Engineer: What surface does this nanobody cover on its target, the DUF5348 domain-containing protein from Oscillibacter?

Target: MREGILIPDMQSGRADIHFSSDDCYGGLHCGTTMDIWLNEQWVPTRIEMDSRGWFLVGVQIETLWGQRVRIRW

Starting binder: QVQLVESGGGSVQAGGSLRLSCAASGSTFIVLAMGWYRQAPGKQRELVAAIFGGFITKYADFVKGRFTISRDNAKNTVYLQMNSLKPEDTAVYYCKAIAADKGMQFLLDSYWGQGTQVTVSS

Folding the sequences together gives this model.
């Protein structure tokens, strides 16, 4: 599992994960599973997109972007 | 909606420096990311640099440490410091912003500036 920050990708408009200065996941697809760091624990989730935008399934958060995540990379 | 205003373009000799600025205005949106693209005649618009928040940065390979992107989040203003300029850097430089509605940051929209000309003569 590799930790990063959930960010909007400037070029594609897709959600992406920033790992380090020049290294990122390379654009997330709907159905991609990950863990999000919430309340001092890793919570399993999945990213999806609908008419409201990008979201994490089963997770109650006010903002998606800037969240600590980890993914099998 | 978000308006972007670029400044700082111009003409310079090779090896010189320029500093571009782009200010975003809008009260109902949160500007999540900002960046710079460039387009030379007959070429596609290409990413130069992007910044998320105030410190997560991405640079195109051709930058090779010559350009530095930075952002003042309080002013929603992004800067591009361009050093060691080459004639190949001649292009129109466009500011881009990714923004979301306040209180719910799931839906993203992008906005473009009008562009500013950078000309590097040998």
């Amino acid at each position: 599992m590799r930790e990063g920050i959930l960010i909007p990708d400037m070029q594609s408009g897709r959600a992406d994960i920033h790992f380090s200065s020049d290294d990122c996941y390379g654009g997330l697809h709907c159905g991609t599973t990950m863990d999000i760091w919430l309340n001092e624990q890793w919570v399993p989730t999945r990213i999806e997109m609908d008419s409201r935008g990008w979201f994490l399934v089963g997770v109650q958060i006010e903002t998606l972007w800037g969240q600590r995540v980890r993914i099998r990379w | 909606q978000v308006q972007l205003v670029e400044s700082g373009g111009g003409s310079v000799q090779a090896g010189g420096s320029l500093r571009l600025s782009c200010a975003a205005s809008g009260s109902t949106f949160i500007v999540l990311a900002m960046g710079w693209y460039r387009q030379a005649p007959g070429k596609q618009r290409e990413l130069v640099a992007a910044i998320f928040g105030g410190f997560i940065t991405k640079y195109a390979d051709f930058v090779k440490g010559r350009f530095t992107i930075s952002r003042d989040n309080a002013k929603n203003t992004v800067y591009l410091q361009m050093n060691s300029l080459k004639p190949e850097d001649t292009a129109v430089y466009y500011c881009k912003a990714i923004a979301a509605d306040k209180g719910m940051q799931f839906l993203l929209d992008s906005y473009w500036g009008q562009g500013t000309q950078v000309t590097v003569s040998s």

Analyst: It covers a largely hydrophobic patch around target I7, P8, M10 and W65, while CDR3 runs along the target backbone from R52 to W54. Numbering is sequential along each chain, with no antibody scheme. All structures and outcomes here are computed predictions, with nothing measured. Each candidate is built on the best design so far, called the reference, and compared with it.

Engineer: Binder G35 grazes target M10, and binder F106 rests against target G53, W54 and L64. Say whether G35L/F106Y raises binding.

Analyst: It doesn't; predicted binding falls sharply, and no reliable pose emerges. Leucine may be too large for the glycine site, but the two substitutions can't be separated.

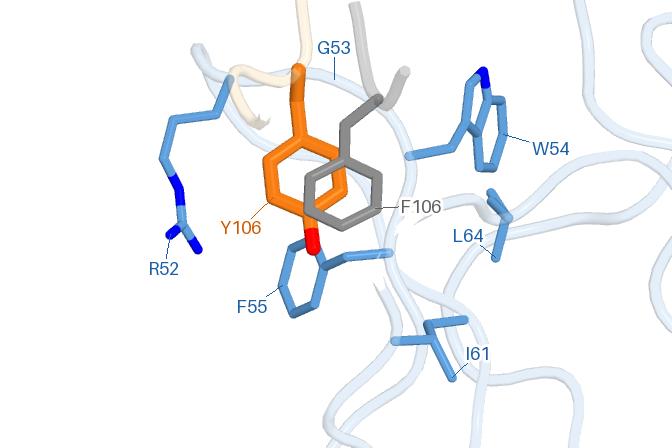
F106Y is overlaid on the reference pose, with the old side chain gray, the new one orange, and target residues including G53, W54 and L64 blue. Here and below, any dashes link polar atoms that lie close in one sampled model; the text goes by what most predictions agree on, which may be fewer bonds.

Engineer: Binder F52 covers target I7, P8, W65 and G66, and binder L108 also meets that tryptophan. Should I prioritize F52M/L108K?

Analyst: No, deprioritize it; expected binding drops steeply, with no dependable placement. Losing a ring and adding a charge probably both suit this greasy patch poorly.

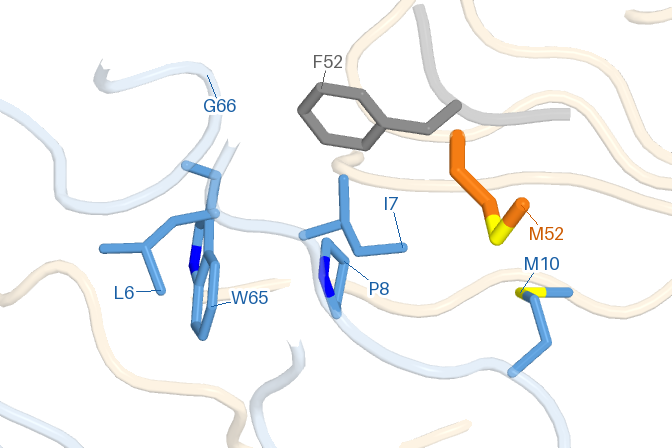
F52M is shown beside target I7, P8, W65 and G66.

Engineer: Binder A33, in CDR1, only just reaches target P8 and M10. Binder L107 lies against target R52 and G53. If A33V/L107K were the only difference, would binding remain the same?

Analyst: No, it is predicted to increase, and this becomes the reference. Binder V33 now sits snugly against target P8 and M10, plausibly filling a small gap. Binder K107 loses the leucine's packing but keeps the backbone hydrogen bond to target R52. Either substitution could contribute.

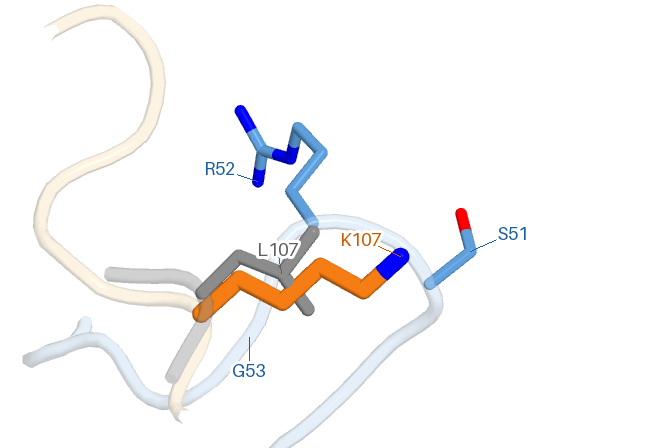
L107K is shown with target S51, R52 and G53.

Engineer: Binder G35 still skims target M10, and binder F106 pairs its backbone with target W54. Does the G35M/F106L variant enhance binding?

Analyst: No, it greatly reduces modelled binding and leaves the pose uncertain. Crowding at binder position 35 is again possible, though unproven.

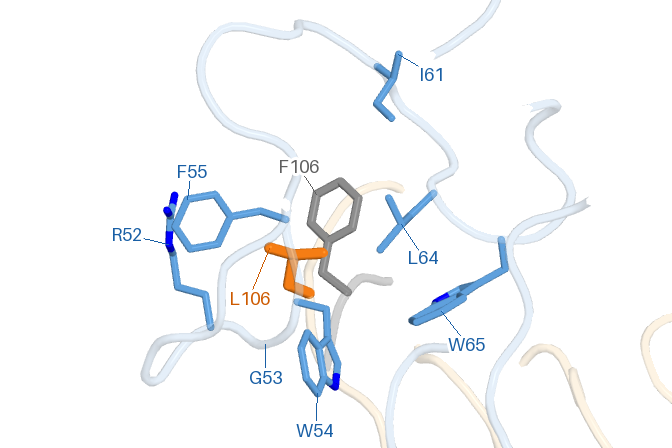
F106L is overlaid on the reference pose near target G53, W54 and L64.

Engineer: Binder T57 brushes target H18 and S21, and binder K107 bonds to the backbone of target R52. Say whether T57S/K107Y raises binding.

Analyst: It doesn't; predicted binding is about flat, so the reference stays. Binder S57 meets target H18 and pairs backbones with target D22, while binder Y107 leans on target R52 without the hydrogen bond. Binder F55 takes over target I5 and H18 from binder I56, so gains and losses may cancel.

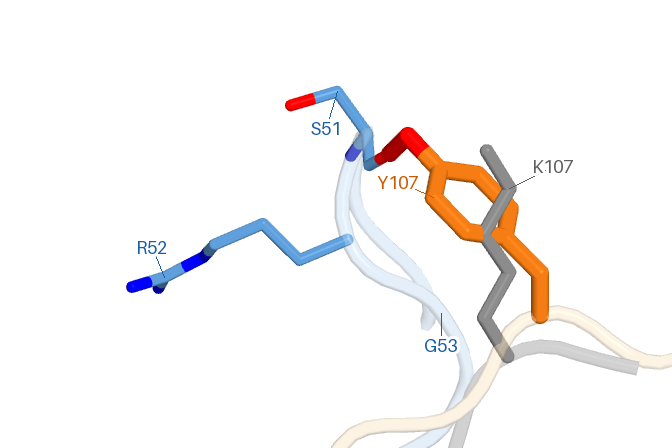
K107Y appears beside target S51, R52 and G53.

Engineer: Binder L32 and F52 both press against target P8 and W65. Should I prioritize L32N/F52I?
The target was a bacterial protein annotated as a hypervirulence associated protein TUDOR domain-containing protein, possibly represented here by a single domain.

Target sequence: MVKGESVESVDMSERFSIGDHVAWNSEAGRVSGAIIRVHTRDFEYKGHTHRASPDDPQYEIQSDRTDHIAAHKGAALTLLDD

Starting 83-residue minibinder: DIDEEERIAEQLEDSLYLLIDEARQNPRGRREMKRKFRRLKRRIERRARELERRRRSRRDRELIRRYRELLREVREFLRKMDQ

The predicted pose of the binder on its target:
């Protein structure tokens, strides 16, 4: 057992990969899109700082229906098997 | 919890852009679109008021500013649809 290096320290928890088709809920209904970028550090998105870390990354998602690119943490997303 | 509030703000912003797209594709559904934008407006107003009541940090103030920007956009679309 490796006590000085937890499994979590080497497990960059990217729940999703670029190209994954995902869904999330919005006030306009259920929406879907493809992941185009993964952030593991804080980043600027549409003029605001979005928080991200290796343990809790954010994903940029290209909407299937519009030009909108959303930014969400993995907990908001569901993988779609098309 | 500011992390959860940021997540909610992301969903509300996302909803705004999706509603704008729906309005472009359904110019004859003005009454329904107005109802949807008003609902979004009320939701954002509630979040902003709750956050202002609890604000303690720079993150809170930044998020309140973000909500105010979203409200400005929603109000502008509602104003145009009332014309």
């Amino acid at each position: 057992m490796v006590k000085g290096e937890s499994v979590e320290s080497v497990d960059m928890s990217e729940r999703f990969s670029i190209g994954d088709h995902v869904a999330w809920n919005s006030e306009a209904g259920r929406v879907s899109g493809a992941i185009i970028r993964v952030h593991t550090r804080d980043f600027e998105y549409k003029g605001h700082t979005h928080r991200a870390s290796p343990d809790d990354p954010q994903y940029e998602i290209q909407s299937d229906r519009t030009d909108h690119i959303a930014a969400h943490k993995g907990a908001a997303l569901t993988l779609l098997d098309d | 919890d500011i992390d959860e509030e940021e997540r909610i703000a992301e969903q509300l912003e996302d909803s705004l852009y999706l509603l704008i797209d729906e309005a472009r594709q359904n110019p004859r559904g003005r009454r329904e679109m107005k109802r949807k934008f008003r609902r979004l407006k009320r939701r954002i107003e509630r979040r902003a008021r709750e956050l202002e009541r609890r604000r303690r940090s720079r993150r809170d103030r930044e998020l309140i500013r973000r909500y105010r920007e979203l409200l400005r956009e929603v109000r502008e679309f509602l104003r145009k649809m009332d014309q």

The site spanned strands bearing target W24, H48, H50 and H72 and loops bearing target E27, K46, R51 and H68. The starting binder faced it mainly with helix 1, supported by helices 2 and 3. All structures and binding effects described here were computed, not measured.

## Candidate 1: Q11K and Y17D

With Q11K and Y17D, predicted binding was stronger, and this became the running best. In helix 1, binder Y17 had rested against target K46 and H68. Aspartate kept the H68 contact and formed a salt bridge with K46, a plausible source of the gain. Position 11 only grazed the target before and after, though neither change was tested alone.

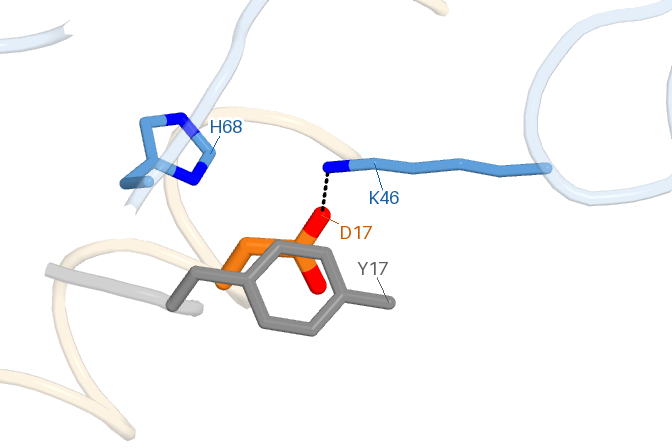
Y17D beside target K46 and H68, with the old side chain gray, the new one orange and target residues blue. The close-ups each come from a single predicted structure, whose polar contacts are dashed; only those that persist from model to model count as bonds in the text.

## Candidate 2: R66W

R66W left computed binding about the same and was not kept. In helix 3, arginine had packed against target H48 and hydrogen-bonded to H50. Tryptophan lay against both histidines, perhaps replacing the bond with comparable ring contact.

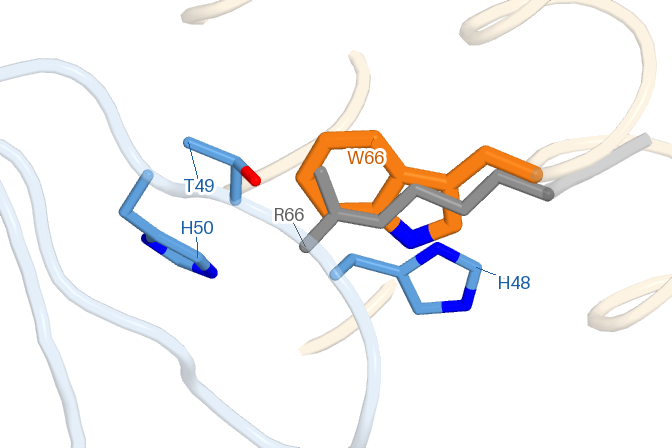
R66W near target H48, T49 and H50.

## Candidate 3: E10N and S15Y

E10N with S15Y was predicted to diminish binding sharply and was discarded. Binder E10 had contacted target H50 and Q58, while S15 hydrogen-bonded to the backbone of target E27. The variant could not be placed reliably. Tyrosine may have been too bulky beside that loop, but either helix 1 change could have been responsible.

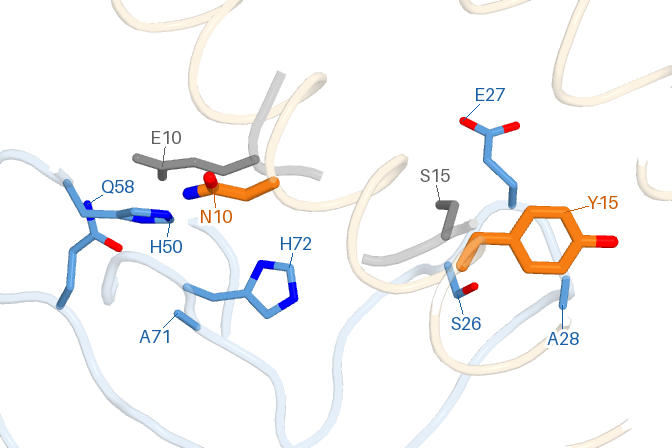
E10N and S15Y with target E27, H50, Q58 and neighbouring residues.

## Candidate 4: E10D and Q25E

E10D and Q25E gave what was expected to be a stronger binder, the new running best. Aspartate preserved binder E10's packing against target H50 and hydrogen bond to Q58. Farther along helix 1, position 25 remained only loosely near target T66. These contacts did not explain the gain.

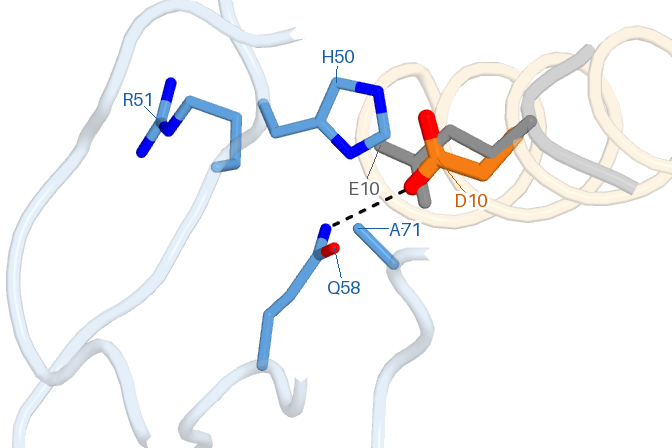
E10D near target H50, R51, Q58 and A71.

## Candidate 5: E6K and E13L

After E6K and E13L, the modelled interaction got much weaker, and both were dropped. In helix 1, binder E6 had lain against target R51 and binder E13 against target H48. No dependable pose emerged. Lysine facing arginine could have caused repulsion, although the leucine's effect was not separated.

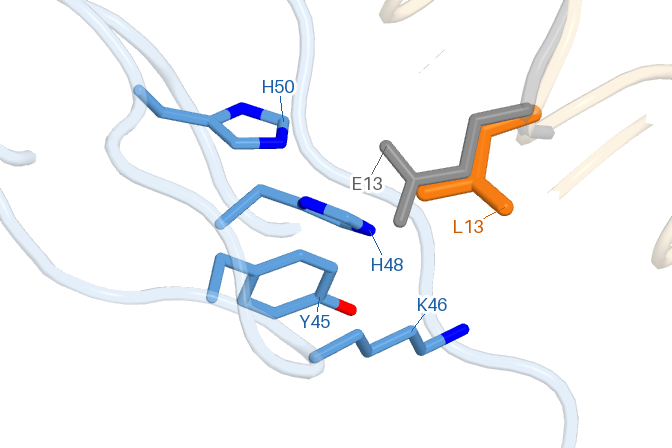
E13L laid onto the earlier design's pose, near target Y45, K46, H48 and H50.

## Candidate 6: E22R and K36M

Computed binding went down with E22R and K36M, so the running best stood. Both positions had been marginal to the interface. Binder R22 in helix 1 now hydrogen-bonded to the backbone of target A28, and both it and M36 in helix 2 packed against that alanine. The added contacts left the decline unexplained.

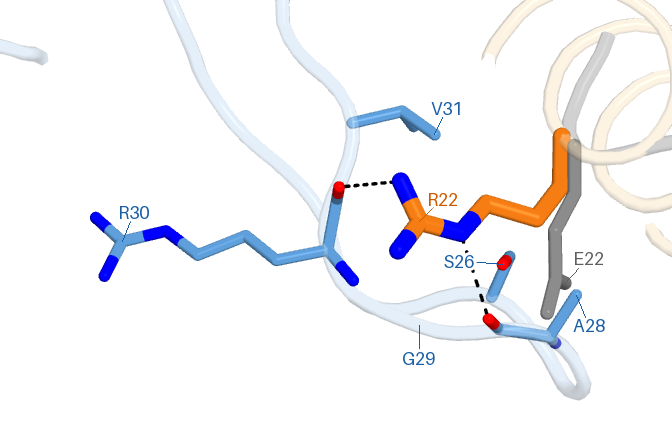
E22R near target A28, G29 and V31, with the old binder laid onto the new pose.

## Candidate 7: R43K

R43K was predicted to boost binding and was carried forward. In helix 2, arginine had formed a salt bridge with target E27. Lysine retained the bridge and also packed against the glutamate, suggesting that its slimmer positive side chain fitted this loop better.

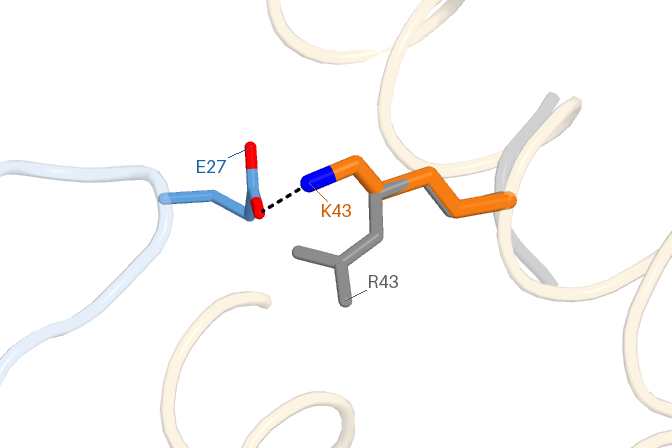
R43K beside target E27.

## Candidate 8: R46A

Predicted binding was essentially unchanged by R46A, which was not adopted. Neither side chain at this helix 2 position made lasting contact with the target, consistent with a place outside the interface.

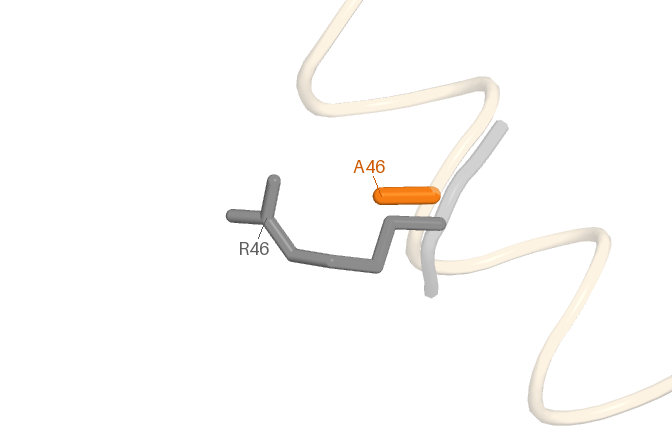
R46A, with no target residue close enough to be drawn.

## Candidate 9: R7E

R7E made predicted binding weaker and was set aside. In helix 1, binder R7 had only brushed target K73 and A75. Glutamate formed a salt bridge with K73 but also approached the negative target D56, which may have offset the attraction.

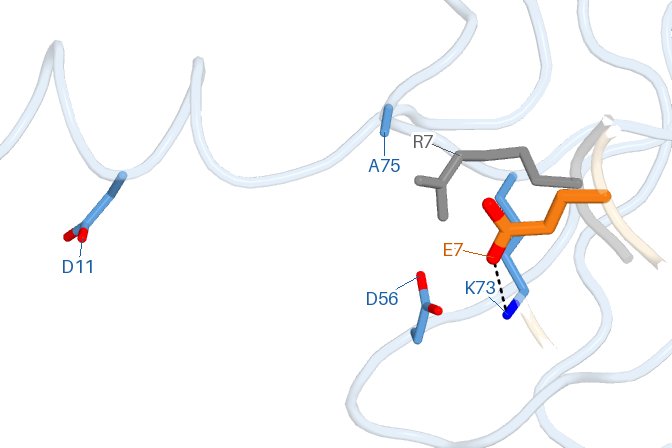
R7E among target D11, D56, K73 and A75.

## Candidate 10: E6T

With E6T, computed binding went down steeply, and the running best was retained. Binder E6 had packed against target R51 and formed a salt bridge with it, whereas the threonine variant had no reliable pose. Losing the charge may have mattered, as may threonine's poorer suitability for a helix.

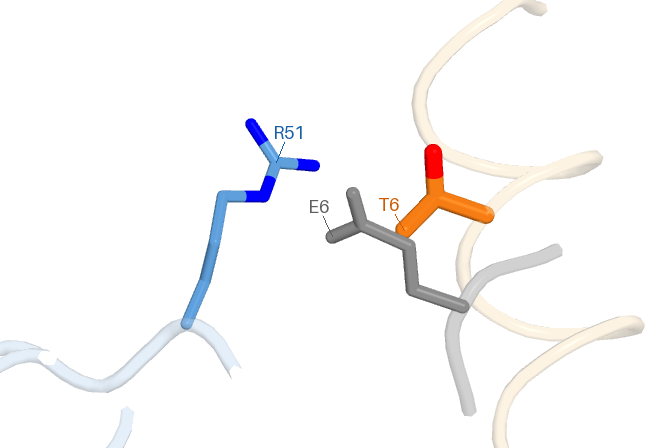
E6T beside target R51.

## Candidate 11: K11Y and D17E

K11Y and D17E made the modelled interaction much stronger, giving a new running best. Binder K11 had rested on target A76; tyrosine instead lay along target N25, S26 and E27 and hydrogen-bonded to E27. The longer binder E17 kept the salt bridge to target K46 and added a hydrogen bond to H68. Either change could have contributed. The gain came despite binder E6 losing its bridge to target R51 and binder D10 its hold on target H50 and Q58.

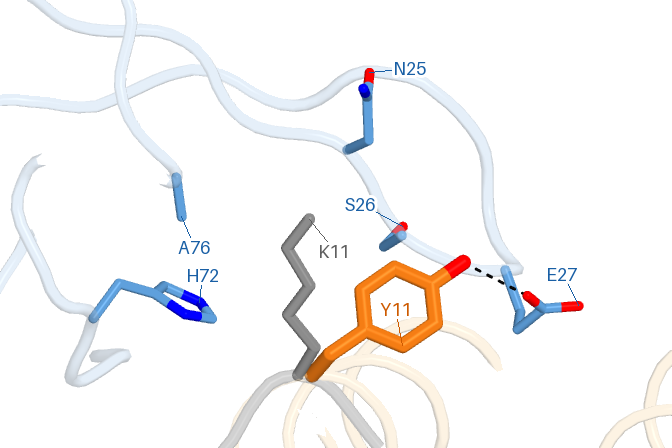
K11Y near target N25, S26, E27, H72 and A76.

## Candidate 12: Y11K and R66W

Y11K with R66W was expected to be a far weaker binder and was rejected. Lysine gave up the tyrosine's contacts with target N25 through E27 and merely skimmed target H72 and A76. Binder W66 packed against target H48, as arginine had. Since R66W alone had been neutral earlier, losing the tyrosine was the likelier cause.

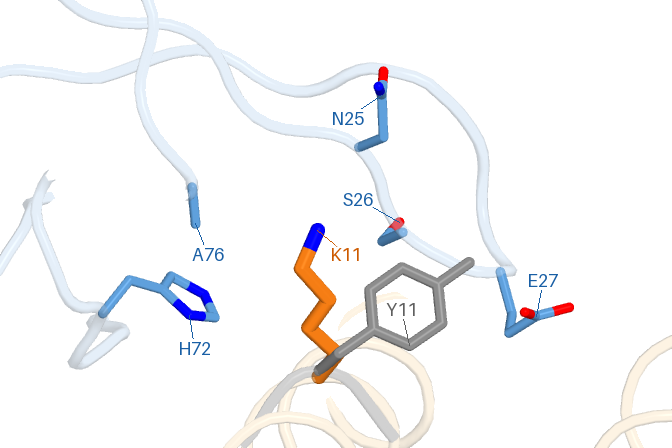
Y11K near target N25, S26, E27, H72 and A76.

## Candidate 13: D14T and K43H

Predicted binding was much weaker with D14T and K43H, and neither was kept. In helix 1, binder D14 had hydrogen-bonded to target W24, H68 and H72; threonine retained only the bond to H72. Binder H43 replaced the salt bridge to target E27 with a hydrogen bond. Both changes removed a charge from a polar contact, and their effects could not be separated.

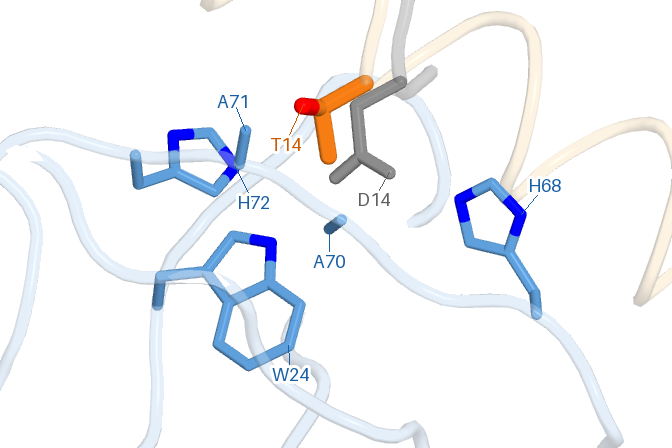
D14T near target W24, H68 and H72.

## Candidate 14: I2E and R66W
- - - -
Task details –
Write out word for word only the lines from the one with "D14T near target W24, H68 and H72." to the end of the material, both ends included.

Problem solution –
D14T near target W24, H68 and H72.

## Candidate 14: I2E and R66W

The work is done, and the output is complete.